While the Link primarily focuses upon clinics in ECSSS Dioceses in South Sudan, a delivery is on its way to Kadugli Diocese in the north and they are working out how to supply Port Sudan on the Red Sea.

To be effective, though, any supply of medicines and equipment will need trained medical workers. During the civil war training was sparse, leaving a legacy of only a few, elderly clinicians with dated skills to staff ECSSS clinics. The Medical Link seeks to update these older workers and train the next generation of clinical officers, nurses, midwives and laboratory technicians – albeit in a modest way considering the huge needs and our limited resources.

At present they Link supports a clinical officer training in the Maridi National Health Training Institute with another beginning in the autumn. A group of nurses and midwives have recently completed their training at Wau, in the west of the country, and a further ten have just started.

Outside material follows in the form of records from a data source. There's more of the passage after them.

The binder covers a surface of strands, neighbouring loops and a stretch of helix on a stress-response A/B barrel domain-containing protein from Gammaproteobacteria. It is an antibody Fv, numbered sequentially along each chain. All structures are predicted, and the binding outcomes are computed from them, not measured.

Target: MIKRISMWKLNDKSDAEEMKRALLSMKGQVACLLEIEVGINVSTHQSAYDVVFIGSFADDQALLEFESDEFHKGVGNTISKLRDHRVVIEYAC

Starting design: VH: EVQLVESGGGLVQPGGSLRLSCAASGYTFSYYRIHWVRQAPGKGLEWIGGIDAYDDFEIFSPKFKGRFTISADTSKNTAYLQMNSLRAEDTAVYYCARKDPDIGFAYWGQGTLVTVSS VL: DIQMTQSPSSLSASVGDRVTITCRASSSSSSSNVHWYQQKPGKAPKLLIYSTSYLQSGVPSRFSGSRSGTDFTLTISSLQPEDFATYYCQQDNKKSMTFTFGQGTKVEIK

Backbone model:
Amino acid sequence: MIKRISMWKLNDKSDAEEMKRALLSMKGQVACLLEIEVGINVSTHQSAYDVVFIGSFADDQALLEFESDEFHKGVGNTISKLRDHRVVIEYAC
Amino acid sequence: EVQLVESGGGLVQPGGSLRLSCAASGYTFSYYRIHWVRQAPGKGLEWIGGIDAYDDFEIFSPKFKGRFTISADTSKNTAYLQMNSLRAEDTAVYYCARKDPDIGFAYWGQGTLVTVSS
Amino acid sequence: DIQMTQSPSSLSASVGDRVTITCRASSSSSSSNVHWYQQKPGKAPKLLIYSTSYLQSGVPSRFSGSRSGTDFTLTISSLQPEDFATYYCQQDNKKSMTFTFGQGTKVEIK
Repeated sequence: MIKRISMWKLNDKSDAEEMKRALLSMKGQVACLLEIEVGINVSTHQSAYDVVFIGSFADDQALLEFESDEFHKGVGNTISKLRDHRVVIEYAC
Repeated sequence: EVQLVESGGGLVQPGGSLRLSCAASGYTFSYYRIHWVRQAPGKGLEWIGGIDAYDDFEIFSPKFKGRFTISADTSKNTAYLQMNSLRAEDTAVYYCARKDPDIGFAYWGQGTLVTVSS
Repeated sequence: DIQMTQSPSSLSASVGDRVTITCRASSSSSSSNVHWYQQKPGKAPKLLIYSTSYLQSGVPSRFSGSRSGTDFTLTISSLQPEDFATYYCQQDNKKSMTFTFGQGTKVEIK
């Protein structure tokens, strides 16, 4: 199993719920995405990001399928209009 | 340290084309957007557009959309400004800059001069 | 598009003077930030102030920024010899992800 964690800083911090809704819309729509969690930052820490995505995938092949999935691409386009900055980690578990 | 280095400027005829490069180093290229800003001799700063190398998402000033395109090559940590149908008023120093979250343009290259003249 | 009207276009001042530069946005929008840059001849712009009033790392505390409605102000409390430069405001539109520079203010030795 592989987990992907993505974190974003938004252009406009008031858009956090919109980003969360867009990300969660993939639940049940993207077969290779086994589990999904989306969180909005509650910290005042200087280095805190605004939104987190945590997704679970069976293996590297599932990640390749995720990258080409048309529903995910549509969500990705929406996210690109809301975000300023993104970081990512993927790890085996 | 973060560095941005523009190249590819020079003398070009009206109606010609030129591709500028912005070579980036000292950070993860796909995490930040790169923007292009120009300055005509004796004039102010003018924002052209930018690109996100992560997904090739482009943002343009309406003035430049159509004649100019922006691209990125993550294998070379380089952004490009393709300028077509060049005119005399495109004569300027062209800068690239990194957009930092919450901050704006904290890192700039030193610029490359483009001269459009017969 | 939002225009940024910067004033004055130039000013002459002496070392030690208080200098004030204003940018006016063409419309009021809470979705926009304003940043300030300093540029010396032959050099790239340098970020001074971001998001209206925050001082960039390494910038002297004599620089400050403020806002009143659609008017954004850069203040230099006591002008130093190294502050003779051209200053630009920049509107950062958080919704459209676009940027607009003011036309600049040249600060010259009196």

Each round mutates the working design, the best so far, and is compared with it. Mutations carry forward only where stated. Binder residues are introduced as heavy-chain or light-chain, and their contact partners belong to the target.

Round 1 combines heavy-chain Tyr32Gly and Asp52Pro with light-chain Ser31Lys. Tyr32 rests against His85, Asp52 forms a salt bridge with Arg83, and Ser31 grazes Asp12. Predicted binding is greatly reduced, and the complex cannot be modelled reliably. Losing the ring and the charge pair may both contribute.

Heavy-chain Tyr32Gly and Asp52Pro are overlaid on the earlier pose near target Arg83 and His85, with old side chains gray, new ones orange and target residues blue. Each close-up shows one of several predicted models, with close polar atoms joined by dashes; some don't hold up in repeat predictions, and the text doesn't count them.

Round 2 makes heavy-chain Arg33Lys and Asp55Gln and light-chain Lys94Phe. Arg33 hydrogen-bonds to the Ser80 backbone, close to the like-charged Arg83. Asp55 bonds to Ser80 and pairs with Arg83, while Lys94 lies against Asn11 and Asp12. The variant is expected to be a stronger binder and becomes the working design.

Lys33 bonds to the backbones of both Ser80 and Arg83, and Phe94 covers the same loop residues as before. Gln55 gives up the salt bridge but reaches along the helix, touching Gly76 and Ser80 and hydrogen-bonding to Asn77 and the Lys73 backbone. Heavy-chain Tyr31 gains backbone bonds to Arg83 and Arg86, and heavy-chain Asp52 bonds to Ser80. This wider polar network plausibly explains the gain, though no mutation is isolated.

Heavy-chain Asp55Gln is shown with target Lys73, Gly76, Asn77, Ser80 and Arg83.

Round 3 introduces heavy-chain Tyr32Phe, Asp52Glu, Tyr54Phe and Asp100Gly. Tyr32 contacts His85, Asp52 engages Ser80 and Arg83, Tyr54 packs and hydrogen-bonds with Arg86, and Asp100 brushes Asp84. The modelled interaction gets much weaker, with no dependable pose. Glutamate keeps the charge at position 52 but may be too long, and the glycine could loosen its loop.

Thirty-three years on, the Medical Link flourishes under the management of two retired GPs from the Diocese of Salisbury and an administrator, as well as a supervisory committee to whom we are answerable. All are volunteers and each has experience of working in East Africa. Monitoring visits to the Sudans are made at least yearly – security permitting; enabling areas of special need to be identified and checks to be made that money is being well spent.

Funding comes from generous donors, mainly from within this Diocese, from modest donations from faithful individuals to occasionally sizeable gifts and legacies. The Bishop’s Fête raises many thousands of pounds every year. There are virtually no overheads.

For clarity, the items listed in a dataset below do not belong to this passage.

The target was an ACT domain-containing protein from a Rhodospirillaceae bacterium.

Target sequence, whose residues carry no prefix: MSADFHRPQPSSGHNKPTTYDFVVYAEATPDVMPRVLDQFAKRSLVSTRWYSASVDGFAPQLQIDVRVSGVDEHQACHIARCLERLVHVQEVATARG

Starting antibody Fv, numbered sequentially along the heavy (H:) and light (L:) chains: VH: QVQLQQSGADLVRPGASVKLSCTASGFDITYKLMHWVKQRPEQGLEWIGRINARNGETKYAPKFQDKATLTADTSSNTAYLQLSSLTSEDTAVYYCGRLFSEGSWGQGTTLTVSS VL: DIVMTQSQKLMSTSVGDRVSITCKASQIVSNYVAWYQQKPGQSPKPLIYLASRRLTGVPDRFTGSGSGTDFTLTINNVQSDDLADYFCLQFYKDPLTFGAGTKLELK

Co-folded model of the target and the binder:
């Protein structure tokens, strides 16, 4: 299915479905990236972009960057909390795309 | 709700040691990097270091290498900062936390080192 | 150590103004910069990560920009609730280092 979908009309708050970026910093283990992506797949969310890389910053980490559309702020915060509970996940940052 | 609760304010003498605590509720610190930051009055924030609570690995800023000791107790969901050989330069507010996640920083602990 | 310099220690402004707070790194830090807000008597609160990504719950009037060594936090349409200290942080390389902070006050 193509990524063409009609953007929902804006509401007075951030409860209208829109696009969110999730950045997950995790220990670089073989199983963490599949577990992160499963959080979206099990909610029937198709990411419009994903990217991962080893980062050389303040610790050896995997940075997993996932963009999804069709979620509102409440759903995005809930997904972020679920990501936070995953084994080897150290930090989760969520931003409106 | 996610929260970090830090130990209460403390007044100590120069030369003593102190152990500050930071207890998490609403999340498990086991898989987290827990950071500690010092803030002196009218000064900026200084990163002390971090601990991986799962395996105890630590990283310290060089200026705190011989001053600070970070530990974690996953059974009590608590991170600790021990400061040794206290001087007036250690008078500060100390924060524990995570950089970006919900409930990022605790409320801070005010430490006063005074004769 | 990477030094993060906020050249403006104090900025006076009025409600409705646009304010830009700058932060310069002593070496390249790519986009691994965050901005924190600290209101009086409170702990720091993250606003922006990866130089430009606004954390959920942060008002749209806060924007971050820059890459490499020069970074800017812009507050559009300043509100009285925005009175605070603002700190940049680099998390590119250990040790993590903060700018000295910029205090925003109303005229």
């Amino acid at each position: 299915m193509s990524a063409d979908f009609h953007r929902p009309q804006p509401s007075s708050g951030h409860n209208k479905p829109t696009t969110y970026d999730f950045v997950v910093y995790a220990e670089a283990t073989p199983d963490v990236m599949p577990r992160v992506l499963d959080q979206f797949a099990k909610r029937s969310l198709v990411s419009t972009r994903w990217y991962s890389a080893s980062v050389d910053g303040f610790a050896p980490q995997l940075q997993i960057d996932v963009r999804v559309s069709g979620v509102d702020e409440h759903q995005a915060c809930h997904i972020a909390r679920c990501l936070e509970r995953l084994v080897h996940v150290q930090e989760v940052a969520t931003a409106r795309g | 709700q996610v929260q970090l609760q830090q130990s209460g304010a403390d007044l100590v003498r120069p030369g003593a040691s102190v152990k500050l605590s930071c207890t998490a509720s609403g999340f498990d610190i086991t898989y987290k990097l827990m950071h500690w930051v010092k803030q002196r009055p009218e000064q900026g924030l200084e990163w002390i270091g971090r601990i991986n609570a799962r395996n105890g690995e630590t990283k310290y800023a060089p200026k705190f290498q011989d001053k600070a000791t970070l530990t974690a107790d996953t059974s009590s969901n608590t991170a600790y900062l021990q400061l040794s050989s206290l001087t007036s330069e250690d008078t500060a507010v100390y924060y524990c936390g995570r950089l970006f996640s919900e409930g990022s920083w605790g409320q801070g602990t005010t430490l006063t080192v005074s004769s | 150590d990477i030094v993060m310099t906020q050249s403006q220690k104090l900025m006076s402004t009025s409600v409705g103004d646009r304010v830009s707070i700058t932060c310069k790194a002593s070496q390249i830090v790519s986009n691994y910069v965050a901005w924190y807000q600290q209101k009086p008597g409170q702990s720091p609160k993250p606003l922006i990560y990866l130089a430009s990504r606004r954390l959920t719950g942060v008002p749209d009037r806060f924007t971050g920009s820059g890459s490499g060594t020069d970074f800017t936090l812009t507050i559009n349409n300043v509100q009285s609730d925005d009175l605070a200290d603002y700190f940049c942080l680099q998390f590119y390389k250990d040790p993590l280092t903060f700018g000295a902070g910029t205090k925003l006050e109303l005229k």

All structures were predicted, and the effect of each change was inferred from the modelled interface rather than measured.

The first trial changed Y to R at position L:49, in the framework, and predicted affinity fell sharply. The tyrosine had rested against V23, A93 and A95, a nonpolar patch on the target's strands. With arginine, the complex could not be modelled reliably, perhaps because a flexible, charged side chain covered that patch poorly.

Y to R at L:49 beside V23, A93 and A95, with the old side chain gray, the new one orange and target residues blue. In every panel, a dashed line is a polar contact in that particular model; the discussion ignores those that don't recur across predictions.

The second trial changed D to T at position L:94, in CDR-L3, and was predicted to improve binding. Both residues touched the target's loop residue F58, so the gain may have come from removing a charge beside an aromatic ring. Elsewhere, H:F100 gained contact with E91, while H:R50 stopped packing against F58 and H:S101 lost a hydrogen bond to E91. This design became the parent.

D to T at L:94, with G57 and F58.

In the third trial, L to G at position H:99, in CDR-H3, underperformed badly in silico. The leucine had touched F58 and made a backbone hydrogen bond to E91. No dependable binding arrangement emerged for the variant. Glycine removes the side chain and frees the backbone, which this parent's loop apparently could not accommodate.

Of course, results take time to be recognised – in the Sudans no less than elsewhere – but over the years the evidence is there to see. Salisbury-sponsored medical students have graduated and return to serve communities in their Diocese: clinics are thriving, patients being healed. But just as important are the relationships that are formed during our visits with our brothers and sisters in the Sudans, sharing laughter, comforting in sorrow, praying together, valuing each other and creating lasting bonds.

The Bishop’s Summer Fete will take place at South Canonry from 1-4 pm on Sunday 19 June. All are welcome to this quintessentially English day out!

Middle photo: Jeremiah Bullen from Nzara Diocese, who will commence clinical officer training in the Maridi National Health Training Institute later this year.

Lower photo: Salisbury-supported medical trainees in South Sudan.